Polyphenylsulfone-based solvent resistant nanofiltration (SRNF) membrane incorporated with copper-1,3,5 benzenetricarboxylate (Cu-BTC) nanoparticles for methanol separation

摘要

Mixed matrix membranes (MMMs) of various properties were prepared for a solvent resistant nanofiltration (SRNF) process by incorporating polyphenylsulfone (PPSU) membranes with self-synthesized copper-1,3,5-benzenetricarboxylate (Cu-BTC) nanoparticles at different loadings. Cu-BTC nanoparticles were homogeneously dispersed in PPSU dope solution prior to the casting process, and their subsequent presence in the PPSU membrane was inferred by a combination of FTIR spectroscopy, TGA, SEM, EDX and AFM analyses. These analyses confirmed the existence of Cu-BTC particles and their distribution pattern in the membrane matrix. Membrane performance in organic solvent nanofiltration was evaluated on the basis of methanol permeance and dye–methanol separation.

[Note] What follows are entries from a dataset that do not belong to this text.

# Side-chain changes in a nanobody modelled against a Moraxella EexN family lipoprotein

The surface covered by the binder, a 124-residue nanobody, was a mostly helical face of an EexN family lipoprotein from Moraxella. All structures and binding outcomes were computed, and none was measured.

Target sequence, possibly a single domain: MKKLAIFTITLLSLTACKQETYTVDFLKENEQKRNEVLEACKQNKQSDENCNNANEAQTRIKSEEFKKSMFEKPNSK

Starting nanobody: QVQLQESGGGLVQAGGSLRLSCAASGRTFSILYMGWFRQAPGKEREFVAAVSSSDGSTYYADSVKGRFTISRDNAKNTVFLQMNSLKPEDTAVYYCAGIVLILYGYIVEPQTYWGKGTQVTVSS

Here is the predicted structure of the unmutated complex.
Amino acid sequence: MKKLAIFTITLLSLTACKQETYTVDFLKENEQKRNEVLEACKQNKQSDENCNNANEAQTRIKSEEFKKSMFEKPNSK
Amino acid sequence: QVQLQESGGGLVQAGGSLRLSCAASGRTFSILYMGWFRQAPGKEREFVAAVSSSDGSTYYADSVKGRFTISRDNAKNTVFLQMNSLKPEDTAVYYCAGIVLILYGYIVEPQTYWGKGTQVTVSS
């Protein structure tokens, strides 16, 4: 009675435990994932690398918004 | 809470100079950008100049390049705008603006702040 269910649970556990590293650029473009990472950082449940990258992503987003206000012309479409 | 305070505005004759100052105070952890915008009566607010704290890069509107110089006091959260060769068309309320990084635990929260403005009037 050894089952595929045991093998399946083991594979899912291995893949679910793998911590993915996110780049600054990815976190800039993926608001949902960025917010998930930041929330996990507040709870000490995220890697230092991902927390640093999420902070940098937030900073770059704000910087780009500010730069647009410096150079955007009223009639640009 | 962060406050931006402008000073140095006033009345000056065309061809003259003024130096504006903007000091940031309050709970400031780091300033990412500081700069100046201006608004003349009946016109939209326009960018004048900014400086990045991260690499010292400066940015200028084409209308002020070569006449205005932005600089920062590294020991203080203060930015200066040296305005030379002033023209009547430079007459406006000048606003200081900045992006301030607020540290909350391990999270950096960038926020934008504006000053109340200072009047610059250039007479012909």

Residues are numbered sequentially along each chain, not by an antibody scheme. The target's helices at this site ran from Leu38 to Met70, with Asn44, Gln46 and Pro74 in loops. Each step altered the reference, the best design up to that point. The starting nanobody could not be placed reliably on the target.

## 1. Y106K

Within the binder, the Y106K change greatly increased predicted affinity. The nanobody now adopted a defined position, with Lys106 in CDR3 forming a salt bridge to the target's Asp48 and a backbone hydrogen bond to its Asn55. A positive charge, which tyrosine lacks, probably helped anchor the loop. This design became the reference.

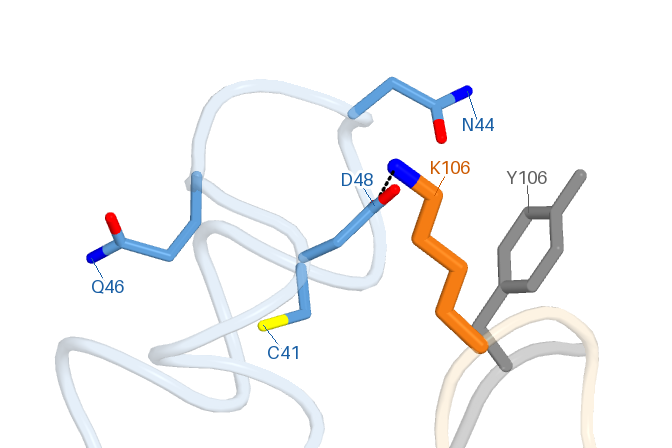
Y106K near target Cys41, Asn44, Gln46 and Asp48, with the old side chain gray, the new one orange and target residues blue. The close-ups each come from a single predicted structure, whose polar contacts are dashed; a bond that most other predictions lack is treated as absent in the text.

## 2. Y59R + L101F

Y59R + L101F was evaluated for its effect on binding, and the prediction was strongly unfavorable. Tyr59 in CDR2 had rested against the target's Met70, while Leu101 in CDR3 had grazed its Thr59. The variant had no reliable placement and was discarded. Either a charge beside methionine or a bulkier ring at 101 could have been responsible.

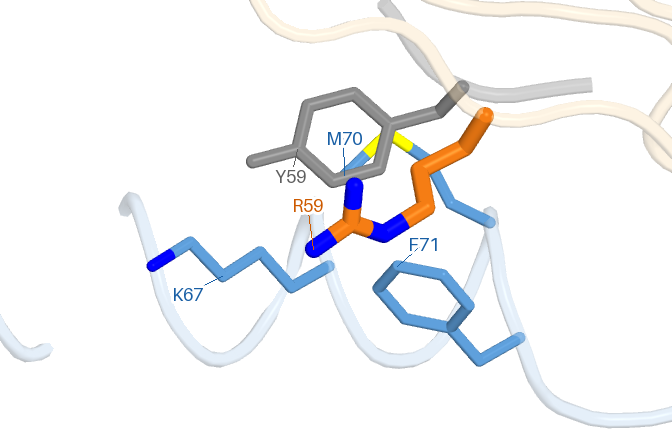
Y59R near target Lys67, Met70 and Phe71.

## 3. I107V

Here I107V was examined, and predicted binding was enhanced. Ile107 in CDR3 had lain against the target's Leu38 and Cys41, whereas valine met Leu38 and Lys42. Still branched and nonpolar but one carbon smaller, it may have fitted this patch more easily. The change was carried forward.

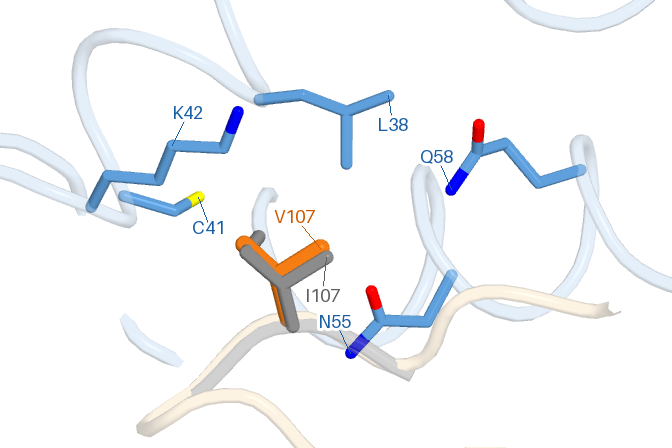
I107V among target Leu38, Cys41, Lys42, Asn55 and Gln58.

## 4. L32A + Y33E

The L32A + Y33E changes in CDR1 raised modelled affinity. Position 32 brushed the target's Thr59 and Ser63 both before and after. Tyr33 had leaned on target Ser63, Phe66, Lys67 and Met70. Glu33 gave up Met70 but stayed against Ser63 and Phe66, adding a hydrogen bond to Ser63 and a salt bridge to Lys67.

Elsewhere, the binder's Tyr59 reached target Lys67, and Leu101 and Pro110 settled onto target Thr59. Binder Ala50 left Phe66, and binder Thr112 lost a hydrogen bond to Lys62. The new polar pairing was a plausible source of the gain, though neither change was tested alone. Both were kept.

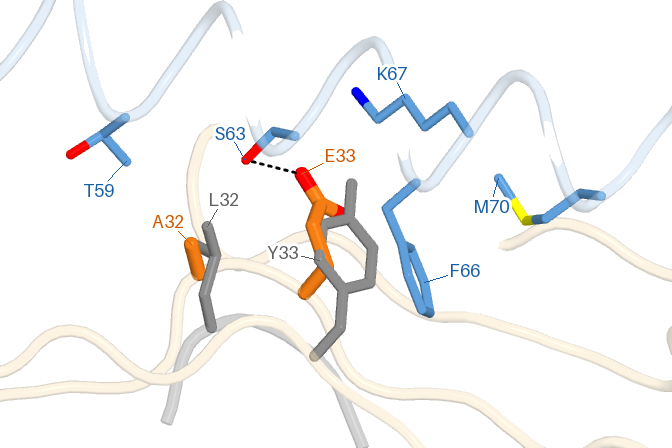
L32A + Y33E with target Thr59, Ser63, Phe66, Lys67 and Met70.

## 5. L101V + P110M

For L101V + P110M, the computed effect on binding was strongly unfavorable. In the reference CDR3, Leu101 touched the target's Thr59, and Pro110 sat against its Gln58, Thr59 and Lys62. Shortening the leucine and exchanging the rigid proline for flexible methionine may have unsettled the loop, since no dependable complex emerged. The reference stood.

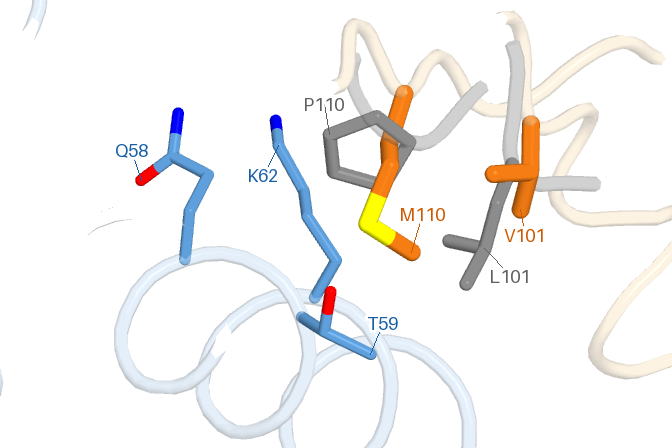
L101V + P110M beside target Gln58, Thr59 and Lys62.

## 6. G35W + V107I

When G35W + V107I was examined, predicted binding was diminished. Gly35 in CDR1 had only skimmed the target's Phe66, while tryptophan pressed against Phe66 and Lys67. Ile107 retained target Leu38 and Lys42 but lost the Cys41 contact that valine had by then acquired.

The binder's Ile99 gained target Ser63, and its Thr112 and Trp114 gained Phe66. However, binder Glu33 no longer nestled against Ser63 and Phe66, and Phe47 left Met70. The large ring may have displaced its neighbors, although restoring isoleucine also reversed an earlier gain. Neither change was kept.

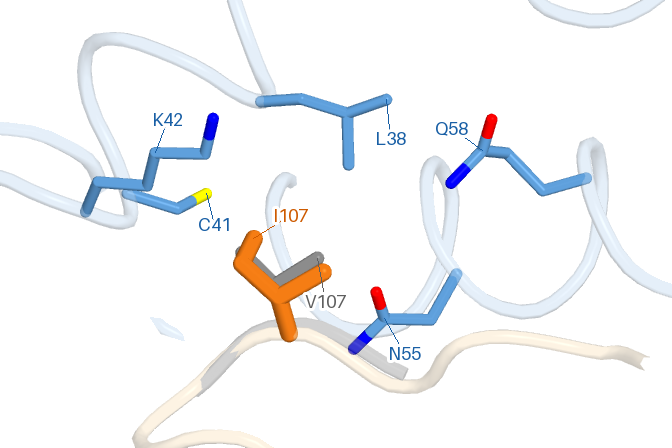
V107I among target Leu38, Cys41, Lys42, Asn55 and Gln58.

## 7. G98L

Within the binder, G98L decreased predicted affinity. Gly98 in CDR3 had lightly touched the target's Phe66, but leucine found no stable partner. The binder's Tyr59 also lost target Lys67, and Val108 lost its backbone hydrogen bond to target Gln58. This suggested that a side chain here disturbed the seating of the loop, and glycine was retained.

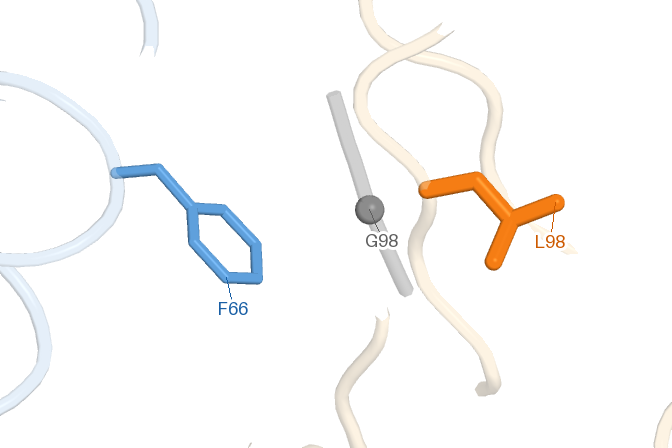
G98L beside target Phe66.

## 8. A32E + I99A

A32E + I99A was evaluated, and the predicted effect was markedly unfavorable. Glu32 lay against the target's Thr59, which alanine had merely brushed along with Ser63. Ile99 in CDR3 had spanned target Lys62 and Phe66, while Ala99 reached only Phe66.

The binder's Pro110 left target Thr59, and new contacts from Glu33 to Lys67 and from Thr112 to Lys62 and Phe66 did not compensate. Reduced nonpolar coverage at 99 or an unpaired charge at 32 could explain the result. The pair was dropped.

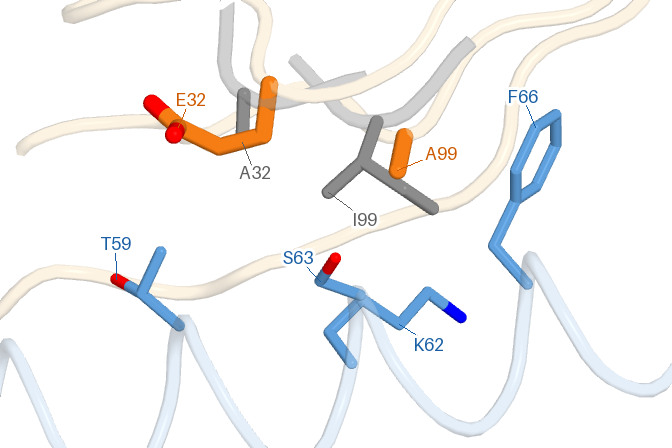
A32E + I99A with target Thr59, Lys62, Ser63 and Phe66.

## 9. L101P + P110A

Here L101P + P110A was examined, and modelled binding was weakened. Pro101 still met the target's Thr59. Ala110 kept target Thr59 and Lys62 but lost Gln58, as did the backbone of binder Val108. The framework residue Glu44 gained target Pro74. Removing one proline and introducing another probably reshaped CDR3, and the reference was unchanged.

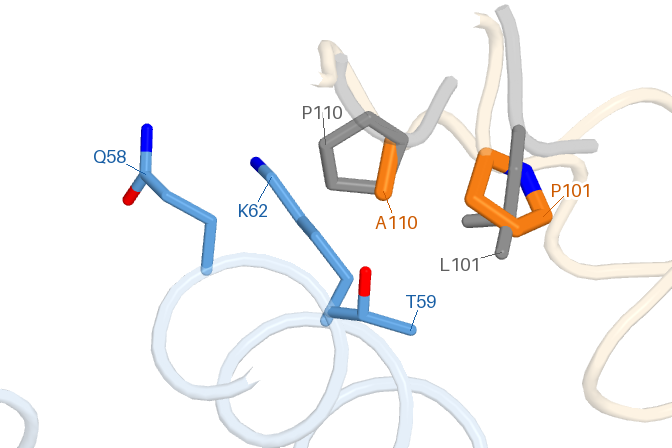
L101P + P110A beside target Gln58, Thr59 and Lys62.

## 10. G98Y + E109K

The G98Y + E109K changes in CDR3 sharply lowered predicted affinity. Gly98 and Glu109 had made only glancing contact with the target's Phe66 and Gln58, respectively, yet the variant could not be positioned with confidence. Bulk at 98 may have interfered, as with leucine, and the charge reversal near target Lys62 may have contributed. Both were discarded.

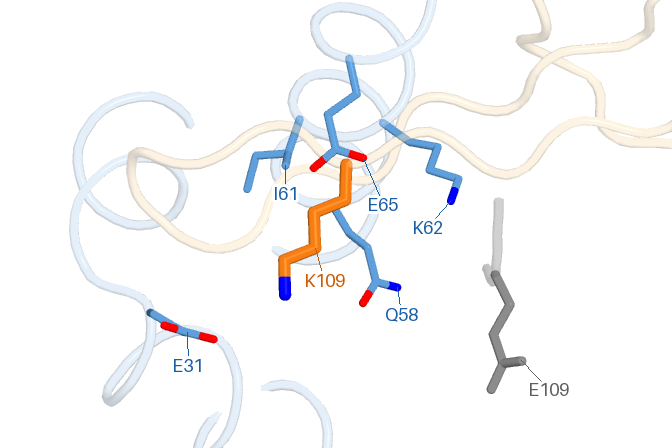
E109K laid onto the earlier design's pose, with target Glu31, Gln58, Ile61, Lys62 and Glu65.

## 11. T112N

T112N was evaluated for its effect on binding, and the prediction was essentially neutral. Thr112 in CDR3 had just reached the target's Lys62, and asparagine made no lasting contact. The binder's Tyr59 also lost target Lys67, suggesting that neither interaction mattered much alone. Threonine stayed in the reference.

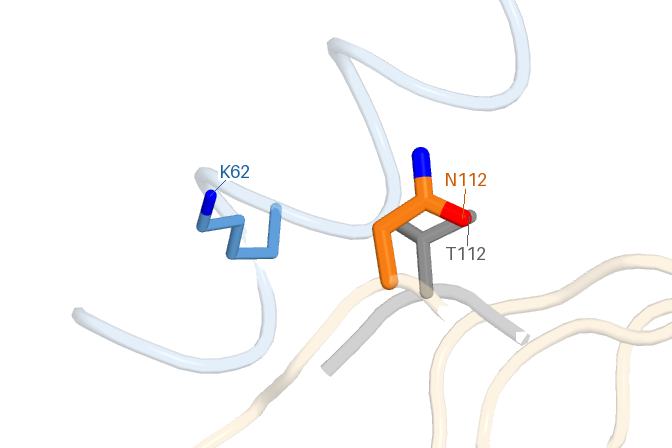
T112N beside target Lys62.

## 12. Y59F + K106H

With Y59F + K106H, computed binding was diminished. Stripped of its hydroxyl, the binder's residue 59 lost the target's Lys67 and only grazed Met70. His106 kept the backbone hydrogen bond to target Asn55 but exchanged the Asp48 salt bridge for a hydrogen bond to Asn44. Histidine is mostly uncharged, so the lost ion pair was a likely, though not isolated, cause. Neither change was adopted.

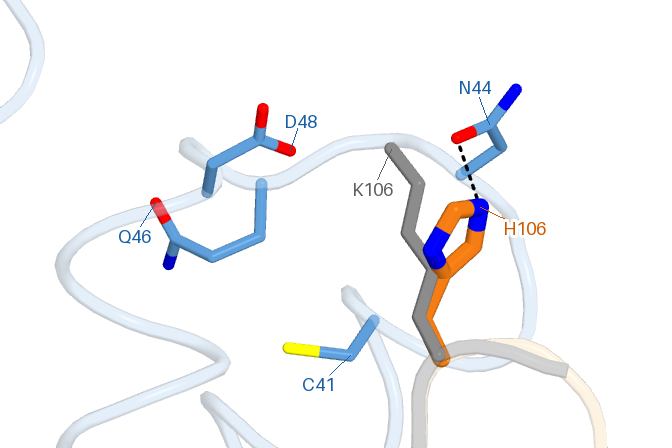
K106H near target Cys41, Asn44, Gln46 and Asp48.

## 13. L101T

Results showed that membrane pure methanol flux was significantly improved from 102 L m-2 h-1 in the pristine PPSU membrane to >135 L m-2 h-1 in the 3 wt% Cu-BTC incorporated into PPSU membrane when both membranes were tested at 14 bar. Apart from preferential channels created by Cu-BTC, the existence of interfacial voids in MMMs also contributes to the flux improvement owing to the formation of alternative paths for solvent transportation. Results also showed that the membranes incorporated with low loadings of Cu-BTC (ranging between 0.5 and 1.0 wt%) tended to have smaller molecular weight cut-off (MWCO) than that of pristine PPSU and PPSU incorporated with 3 wt% nanoparticles, leading to smaller surface pore size but better separation efficiency. The improvement in membrane flux and dye rejection at low Cu-BTC loadings could be attributed to the good dispersion of the nanoparticles in the membrane matrix coupled with their improved interfacial contact with the membrane. The newly developed membrane also showed a great improvement in terms of resistance to compaction, suggesting Cu-BTC particles are of importance in increasing membrane rigidity and strength.